If you do not make a general statement about the alpha level, specify the alpha level when reporting each result.
The other kind of probability refers to the a posteriori likelihood of obtaining a result that is as extreme as or more extreme than the actual value of the statistic you obtained, assuming that the null hypothesis is true. For example, given a true null hypothesis, the probability of obtaining the particular value of the statistic you computed might be .008. Many statistical packages now provide these exact values. You can report this distinct piece of information in addition to specifying whether you rejected or failed to reject the null hypothesis using the specified alpha level.
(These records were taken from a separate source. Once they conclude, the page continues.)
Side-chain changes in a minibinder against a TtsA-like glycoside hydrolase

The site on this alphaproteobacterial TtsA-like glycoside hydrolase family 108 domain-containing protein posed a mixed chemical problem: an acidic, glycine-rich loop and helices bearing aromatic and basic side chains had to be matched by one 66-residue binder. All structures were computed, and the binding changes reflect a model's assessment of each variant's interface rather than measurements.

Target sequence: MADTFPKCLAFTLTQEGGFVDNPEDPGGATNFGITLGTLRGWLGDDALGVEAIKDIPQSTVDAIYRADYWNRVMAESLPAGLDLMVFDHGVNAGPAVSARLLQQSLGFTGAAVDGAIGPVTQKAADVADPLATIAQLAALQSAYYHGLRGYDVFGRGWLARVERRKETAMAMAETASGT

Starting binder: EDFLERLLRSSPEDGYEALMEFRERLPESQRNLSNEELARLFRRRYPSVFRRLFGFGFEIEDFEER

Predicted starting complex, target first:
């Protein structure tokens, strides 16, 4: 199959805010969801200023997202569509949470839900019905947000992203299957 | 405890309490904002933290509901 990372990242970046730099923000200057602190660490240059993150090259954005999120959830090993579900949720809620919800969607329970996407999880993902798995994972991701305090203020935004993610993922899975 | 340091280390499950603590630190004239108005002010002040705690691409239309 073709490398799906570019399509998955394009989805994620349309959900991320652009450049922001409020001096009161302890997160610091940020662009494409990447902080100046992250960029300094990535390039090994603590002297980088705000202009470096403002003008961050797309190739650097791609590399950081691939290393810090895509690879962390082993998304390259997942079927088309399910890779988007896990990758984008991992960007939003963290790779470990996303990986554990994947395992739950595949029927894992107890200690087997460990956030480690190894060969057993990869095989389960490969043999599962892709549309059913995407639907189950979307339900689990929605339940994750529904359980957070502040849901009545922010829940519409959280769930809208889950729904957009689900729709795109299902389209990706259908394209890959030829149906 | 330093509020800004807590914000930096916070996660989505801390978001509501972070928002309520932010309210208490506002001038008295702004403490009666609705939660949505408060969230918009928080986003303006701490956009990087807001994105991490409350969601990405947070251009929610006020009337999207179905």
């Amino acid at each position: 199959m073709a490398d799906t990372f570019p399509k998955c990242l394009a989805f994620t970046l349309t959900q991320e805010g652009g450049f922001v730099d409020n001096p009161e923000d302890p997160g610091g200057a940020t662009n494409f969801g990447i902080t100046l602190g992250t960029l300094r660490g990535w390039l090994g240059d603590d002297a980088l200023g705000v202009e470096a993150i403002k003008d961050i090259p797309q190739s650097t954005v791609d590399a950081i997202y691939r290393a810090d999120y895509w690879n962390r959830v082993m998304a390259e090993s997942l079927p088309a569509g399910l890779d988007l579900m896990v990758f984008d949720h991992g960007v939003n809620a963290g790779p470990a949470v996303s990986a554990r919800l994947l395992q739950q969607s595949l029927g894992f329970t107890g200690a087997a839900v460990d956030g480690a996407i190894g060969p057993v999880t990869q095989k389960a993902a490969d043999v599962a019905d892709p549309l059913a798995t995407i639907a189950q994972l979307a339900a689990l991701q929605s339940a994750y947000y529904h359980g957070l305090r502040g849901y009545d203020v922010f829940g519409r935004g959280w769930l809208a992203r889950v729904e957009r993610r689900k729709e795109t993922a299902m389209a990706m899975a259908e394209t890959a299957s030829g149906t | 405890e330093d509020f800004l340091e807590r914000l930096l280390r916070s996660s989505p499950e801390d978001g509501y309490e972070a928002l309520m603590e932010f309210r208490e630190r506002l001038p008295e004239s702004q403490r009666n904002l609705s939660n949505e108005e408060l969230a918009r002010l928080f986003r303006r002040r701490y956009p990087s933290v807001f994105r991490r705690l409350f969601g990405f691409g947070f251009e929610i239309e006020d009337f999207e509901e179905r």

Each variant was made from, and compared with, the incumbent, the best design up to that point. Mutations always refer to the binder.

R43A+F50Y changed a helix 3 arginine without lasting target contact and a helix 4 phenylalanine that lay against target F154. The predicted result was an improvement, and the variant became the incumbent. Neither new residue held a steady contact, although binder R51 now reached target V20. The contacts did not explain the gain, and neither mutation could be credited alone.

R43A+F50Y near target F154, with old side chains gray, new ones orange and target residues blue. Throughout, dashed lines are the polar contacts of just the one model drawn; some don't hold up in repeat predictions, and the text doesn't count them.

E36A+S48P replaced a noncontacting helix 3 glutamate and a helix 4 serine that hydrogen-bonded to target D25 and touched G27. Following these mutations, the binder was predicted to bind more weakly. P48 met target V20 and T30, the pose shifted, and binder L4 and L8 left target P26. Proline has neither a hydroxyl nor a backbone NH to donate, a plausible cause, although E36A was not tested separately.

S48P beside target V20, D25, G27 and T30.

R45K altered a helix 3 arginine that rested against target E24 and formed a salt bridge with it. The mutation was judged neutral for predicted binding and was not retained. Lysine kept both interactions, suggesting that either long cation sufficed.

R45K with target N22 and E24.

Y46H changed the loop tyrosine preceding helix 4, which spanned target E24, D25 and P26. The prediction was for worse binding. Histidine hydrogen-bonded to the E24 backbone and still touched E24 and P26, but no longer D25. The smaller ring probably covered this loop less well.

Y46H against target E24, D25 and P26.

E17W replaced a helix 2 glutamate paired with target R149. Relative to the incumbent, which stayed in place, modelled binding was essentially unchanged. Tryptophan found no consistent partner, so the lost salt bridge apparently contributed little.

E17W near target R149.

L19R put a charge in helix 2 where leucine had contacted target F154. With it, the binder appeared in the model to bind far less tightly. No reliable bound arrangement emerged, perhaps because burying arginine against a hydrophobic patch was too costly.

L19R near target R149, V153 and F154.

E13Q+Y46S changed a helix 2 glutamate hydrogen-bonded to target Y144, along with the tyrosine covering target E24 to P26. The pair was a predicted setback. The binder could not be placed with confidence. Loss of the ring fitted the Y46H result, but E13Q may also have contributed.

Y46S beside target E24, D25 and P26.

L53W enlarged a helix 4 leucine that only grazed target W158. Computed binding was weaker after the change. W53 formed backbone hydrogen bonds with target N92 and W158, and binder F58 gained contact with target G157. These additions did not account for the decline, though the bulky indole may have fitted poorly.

With an alpha level of .05, the effect of age was statistically significant, F(1, 123) = 7.27, p = .008.
or
The effect of age was not statistically significant, F(1, 123) = 2.45, p = .12.
The second example should be used only if you have included a general statement about the alpha level earlier in your article.
If you do not wish to report the exact probability, you can report the commonly used probability value that is nearest to it:
With an alpha level of .05, the effect of age was statistically significant, F(1, 123) = 7.27, p < .01.
or
The effect of age was not statistically significant, F(1, 123) = 2.45, p > .10.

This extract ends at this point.